The data
------------------------------------

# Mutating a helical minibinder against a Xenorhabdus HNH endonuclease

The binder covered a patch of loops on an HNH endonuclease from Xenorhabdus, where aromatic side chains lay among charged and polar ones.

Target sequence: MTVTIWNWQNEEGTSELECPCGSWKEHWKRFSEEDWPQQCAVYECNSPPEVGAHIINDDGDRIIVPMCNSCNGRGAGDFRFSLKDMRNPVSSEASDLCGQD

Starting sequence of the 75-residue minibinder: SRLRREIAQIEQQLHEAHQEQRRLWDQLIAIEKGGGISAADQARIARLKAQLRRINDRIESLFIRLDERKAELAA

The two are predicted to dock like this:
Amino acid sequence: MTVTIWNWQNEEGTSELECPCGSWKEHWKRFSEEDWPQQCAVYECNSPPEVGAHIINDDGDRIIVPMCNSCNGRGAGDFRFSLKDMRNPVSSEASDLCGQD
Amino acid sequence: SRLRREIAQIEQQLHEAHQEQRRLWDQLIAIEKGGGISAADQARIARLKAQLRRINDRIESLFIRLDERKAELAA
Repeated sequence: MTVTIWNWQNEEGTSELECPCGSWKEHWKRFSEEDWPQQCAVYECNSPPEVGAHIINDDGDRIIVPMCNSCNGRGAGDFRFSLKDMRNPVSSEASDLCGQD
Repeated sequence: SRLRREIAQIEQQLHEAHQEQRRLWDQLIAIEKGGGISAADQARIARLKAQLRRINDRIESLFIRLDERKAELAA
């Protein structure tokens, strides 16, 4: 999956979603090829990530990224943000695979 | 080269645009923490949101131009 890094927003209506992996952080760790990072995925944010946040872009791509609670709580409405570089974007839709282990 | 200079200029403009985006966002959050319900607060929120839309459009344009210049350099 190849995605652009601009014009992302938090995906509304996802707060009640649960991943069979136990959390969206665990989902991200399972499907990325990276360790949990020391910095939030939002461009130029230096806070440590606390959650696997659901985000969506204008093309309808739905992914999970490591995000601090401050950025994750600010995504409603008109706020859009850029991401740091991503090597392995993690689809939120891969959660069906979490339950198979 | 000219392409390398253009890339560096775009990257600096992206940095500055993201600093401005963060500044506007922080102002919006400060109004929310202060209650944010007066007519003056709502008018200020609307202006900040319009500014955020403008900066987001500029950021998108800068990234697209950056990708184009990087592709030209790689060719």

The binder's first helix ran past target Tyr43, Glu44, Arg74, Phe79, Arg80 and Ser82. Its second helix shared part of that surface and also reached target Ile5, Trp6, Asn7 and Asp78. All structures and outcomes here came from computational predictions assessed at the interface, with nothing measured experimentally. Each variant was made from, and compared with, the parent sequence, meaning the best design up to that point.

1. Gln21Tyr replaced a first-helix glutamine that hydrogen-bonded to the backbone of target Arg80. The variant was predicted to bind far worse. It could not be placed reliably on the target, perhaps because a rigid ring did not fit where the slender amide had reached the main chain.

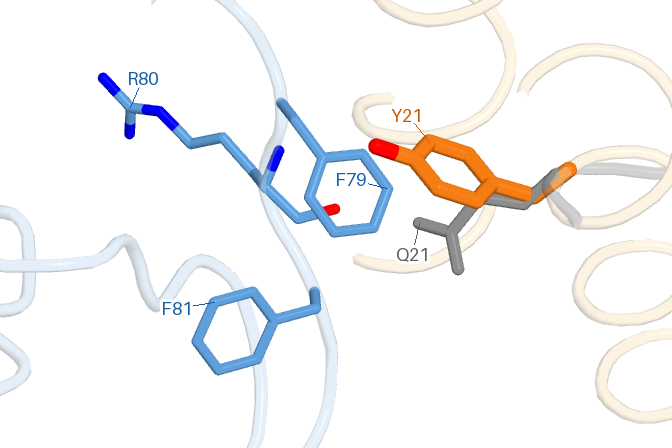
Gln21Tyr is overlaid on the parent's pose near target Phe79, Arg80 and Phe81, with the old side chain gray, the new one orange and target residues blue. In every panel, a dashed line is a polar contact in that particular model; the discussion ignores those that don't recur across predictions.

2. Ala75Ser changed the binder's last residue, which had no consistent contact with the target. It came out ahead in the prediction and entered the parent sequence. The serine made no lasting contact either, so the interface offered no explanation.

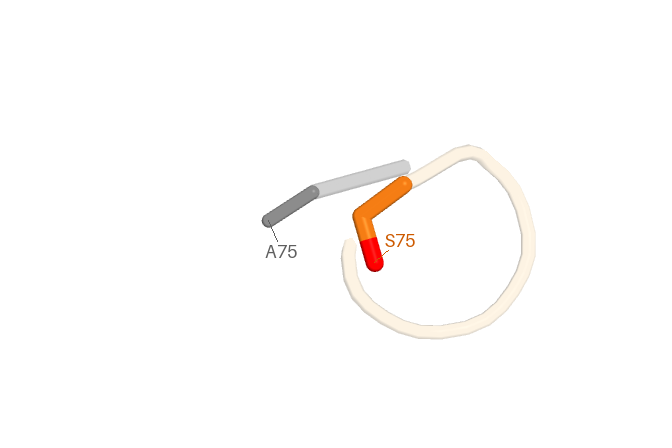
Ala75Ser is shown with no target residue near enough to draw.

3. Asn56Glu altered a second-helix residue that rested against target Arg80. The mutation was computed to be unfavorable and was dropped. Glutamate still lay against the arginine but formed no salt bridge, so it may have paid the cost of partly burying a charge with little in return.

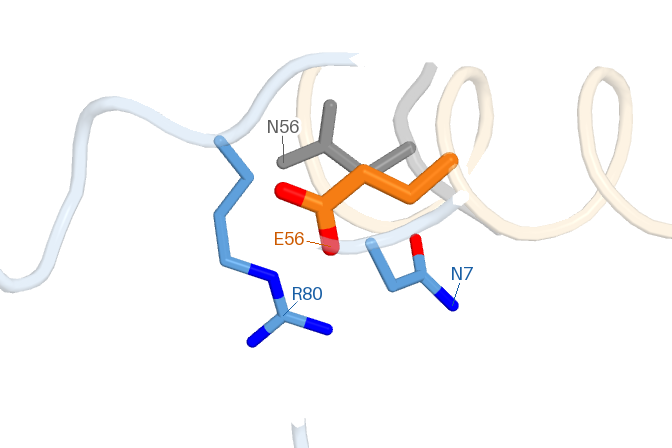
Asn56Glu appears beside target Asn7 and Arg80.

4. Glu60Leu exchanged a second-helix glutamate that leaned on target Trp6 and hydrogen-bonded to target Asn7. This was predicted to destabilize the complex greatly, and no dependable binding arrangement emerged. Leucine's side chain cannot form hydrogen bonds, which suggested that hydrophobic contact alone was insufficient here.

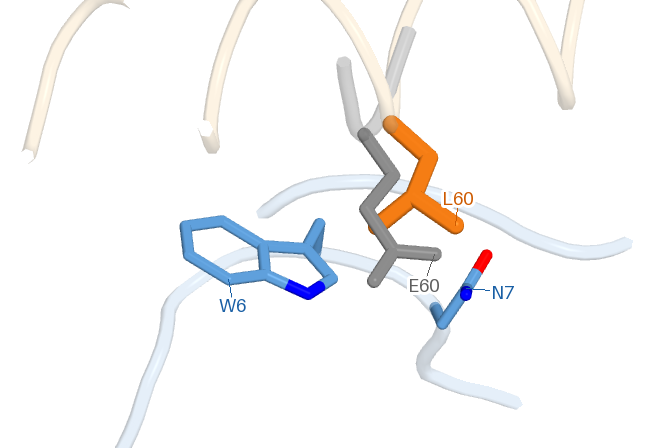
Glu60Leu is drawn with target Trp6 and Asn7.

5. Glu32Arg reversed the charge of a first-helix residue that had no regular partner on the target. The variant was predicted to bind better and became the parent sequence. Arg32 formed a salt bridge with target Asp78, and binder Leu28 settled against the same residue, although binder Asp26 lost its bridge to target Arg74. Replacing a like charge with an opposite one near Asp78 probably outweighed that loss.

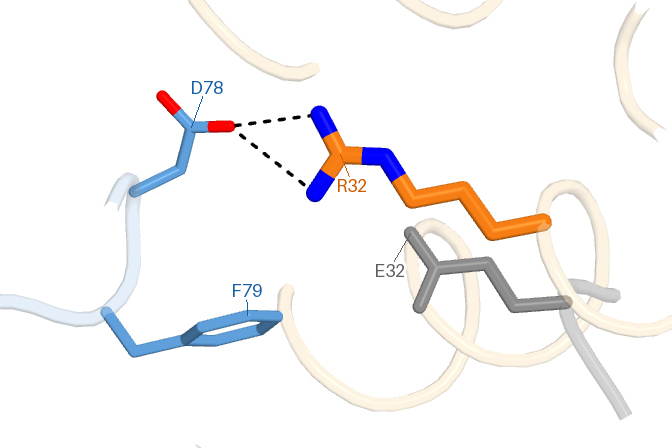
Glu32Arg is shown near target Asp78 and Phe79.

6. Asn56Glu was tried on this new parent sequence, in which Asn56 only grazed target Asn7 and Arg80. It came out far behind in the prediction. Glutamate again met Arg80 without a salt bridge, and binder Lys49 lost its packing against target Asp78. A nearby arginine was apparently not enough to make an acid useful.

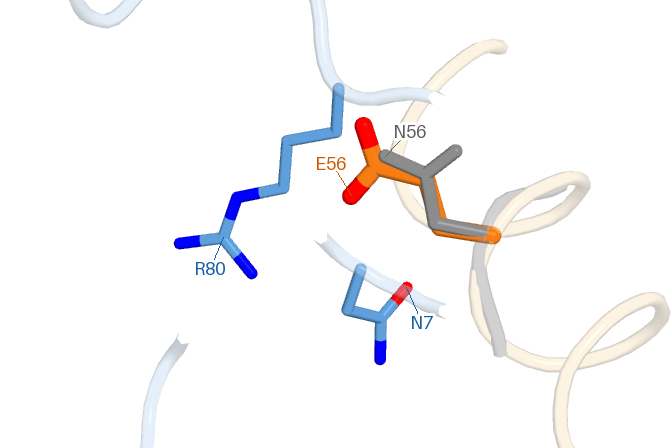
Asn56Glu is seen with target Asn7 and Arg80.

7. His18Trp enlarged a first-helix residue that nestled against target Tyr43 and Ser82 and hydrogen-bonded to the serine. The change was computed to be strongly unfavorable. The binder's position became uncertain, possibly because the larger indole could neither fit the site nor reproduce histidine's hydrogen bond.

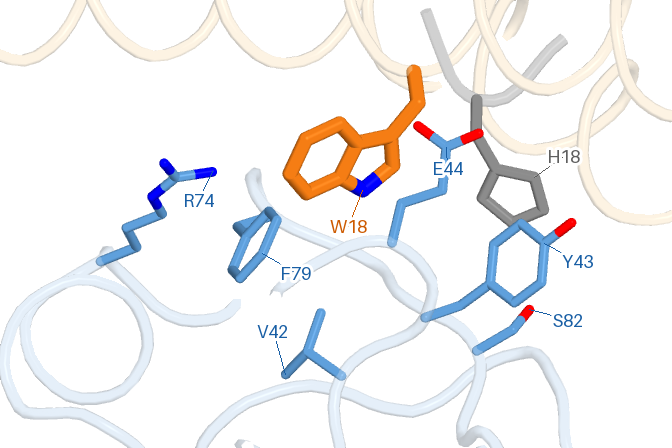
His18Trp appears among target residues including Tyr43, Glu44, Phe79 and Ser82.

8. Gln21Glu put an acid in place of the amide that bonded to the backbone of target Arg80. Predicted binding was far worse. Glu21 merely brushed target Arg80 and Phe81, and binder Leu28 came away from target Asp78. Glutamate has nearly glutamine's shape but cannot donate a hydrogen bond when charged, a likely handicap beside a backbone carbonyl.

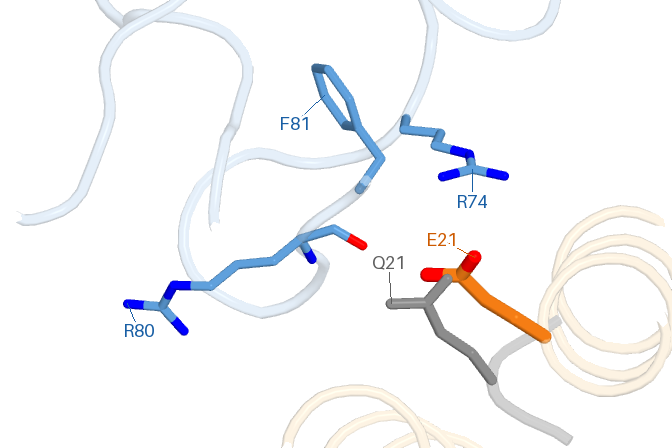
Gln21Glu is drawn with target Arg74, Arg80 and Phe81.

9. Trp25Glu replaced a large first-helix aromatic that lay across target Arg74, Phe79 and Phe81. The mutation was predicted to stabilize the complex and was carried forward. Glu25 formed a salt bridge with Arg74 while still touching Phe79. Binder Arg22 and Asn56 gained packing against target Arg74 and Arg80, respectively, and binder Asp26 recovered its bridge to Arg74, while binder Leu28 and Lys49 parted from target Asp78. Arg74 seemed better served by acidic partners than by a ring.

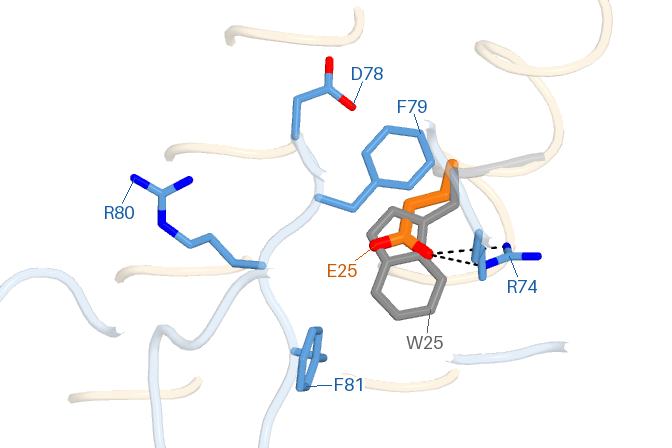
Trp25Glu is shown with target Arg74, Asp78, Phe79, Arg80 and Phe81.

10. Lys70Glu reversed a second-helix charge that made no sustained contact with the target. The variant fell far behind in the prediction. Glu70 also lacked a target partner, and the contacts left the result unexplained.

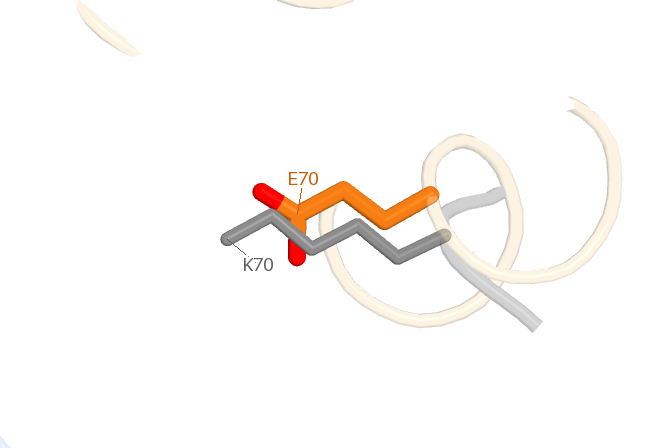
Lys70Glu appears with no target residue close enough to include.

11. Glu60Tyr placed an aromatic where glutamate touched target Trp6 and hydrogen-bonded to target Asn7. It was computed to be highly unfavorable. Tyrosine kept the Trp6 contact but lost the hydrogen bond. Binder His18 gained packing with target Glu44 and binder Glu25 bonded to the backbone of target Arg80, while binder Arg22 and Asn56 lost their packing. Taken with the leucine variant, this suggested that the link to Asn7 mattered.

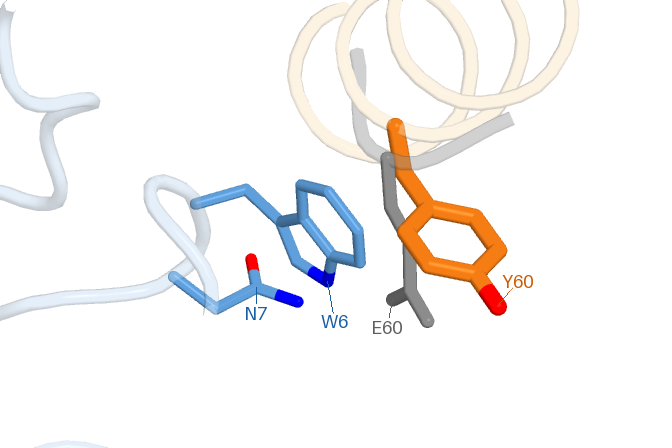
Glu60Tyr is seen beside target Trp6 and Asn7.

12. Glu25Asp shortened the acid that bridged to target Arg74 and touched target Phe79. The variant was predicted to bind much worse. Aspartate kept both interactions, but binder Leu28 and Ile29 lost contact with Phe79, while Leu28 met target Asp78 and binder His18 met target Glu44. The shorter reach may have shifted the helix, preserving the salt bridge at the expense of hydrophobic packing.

------------------------------------

Task objective
Copy the lines above exactly, starting with the line that contains "10. Lys70Glu reversed" and ending with the line that contains "Lys70Glu appears with", and leave out any pictures.

Finished exercise
10. Lys70Glu reversed a second-helix charge that made no sustained contact with the target. The variant fell far behind in the prediction. Glu70 also lacked a target partner, and the contacts left the result unexplained.

Lys70Glu appears with no target residue close enough to include.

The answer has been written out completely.